Each entry below needs to be copied exactly, with nothing dropped.

+ + + +

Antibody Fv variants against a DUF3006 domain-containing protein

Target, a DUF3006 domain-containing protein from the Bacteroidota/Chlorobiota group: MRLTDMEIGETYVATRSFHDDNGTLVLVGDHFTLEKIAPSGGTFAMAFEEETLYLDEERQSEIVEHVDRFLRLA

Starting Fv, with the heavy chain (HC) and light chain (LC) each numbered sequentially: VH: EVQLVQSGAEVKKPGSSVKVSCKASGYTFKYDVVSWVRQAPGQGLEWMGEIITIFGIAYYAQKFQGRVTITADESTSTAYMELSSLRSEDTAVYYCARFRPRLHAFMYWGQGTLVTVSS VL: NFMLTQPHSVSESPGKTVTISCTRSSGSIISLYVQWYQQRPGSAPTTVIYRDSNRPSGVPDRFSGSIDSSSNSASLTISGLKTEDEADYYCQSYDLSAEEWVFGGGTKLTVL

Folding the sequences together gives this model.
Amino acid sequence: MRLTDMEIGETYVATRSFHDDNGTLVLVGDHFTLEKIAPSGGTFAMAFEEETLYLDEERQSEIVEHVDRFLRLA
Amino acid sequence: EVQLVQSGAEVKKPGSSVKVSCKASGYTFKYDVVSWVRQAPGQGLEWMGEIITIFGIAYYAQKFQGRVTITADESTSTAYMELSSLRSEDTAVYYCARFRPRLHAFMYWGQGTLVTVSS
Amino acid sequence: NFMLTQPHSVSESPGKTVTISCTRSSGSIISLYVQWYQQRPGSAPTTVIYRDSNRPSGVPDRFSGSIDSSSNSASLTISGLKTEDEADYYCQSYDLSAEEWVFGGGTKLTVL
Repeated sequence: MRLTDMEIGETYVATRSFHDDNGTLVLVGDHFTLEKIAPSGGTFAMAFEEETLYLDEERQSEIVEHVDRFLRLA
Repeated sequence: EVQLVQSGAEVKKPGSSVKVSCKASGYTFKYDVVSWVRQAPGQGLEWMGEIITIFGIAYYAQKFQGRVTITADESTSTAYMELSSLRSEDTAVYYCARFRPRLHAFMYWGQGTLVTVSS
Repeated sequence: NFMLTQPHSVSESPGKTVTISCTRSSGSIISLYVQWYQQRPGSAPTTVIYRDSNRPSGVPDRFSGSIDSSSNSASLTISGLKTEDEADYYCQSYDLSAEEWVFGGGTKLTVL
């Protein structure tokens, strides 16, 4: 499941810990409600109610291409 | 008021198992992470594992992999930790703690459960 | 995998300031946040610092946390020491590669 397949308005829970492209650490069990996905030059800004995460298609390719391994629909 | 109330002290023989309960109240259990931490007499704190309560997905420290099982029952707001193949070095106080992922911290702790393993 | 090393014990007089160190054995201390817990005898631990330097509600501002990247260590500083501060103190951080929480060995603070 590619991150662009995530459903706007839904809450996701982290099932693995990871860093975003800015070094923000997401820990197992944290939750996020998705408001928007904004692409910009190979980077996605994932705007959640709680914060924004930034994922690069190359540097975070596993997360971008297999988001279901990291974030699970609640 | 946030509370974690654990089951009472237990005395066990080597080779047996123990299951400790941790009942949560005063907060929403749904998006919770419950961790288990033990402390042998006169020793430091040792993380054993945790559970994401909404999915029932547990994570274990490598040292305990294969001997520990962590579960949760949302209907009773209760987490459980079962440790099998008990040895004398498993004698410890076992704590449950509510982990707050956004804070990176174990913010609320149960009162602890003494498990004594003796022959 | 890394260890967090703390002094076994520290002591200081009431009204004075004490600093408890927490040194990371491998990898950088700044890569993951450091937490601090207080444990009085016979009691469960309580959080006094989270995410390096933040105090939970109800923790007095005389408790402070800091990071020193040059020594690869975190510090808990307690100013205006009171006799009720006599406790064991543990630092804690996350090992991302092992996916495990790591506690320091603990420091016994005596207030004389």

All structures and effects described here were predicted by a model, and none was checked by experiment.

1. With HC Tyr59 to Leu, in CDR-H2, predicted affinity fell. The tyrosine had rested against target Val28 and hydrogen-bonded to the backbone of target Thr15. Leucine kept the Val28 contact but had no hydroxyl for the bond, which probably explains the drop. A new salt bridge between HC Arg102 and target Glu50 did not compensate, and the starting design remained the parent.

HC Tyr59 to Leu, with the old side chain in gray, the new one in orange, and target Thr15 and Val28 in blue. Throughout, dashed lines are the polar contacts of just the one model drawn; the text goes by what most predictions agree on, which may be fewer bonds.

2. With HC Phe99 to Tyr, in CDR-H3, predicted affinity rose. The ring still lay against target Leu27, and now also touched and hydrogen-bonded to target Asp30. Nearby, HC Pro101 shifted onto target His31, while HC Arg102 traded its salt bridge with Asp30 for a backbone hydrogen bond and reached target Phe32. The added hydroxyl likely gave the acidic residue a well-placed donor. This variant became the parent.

+ + + +

- [RESPONSE TO THIS TASK]
Antibody Fv variants against a DUF3006 domain-containing protein

Target, a DUF3006 domain-containing protein from the Bacteroidota/Chlorobiota group: MRLTDMEIGETYVATRSFHDDNGTLVLVGDHFTLEKIAPSGGTFAMAFEEETLYLDEERQSEIVEHVDRFLRLA

Starting Fv, with the heavy chain (HC) and light chain (LC) each numbered sequentially: VH: EVQLVQSGAEVKKPGSSVKVSCKASGYTFKYDVVSWVRQAPGQGLEWMGEIITIFGIAYYAQKFQGRVTITADESTSTAYMELSSLRSEDTAVYYCARFRPRLHAFMYWGQGTLVTVSS VL: NFMLTQPHSVSESPGKTVTISCTRSSGSIISLYVQWYQQRPGSAPTTVIYRDSNRPSGVPDRFSGSIDSSSNSASLTISGLKTEDEADYYCQSYDLSAEEWVFGGGTKLTVL

Folding the sequences together gives this model.
Amino acid sequence: MRLTDMEIGETYVATRSFHDDNGTLVLVGDHFTLEKIAPSGGTFAMAFEEETLYLDEERQSEIVEHVDRFLRLA
Amino acid sequence: EVQLVQSGAEVKKPGSSVKVSCKASGYTFKYDVVSWVRQAPGQGLEWMGEIITIFGIAYYAQKFQGRVTITADESTSTAYMELSSLRSEDTAVYYCARFRPRLHAFMYWGQGTLVTVSS
Amino acid sequence: NFMLTQPHSVSESPGKTVTISCTRSSGSIISLYVQWYQQRPGSAPTTVIYRDSNRPSGVPDRFSGSIDSSSNSASLTISGLKTEDEADYYCQSYDLSAEEWVFGGGTKLTVL
Repeated sequence: MRLTDMEIGETYVATRSFHDDNGTLVLVGDHFTLEKIAPSGGTFAMAFEEETLYLDEERQSEIVEHVDRFLRLA
Repeated sequence: EVQLVQSGAEVKKPGSSVKVSCKASGYTFKYDVVSWVRQAPGQGLEWMGEIITIFGIAYYAQKFQGRVTITADESTSTAYMELSSLRSEDTAVYYCARFRPRLHAFMYWGQGTLVTVSS
Repeated sequence: NFMLTQPHSVSESPGKTVTISCTRSSGSIISLYVQWYQQRPGSAPTTVIYRDSNRPSGVPDRFSGSIDSSSNSASLTISGLKTEDEADYYCQSYDLSAEEWVFGGGTKLTVL
């Protein structure tokens, strides 16, 4: 499941810990409600109610291409 | 008021198992992470594992992999930790703690459960 | 995998300031946040610092946390020491590669 397949308005829970492209650490069990996905030059800004995460298609390719391994629909 | 109330002290023989309960109240259990931490007499704190309560997905420290099982029952707001193949070095106080992922911290702790393993 | 090393014990007089160190054995201390817990005898631990330097509600501002990247260590500083501060103190951080929480060995603070 590619991150662009995530459903706007839904809450996701982290099932693995990871860093975003800015070094923000997401820990197992944290939750996020998705408001928007904004692409910009190979980077996605994932705007959640709680914060924004930034994922690069190359540097975070596993997360971008297999988001279901990291974030699970609640 | 946030509370974690654990089951009472237990005395066990080597080779047996123990299951400790941790009942949560005063907060929403749904998006919770419950961790288990033990402390042998006169020793430091040792993380054993945790559970994401909404999915029932547990994570274990490598040292305990294969001997520990962590579960949760949302209907009773209760987490459980079962440790099998008990040895004398498993004698410890076992704590449950509510982990707050956004804070990176174990913010609320149960009162602890003494498990004594003796022959 | 890394260890967090703390002094076994520290002591200081009431009204004075004490600093408890927490040194990371491998990898950088700044890569993951450091937490601090207080444990009085016979009691469960309580959080006094989270995410390096933040105090939970109800923790007095005389408790402070800091990071020193040059020594690869975190510090808990307690100013205006009171006799009720006599406790064991543990630092804690996350090992991302092992996916495990790591506690320091603990420091016994005596207030004389």

All structures and effects described here were predicted by a model, and none was checked by experiment.

1. With HC Tyr59 to Leu, in CDR-H2, predicted affinity fell. The tyrosine had rested against target Val28 and hydrogen-bonded to the backbone of target Thr15. Leucine kept the Val28 contact but had no hydroxyl for the bond, which probably explains the drop. A new salt bridge between HC Arg102 and target Glu50 did not compensate, and the starting design remained the parent.

HC Tyr59 to Leu, with the old side chain in gray, the new one in orange, and target Thr15 and Val28 in blue. Throughout, dashed lines are the polar contacts of just the one model drawn; the text goes by what most predictions agree on, which may be fewer bonds.

2. With HC Phe99 to Tyr, in CDR-H3, predicted affinity rose. The ring still lay against target Leu27, and now also touched and hydrogen-bonded to target Asp30. Nearby, HC Pro101 shifted onto target His31, while HC Arg102 traded its salt bridge with Asp30 for a backbone hydrogen bond and reached target Phe32. The added hydroxyl likely gave the acidic residue a well-placed donor. This variant became the parent.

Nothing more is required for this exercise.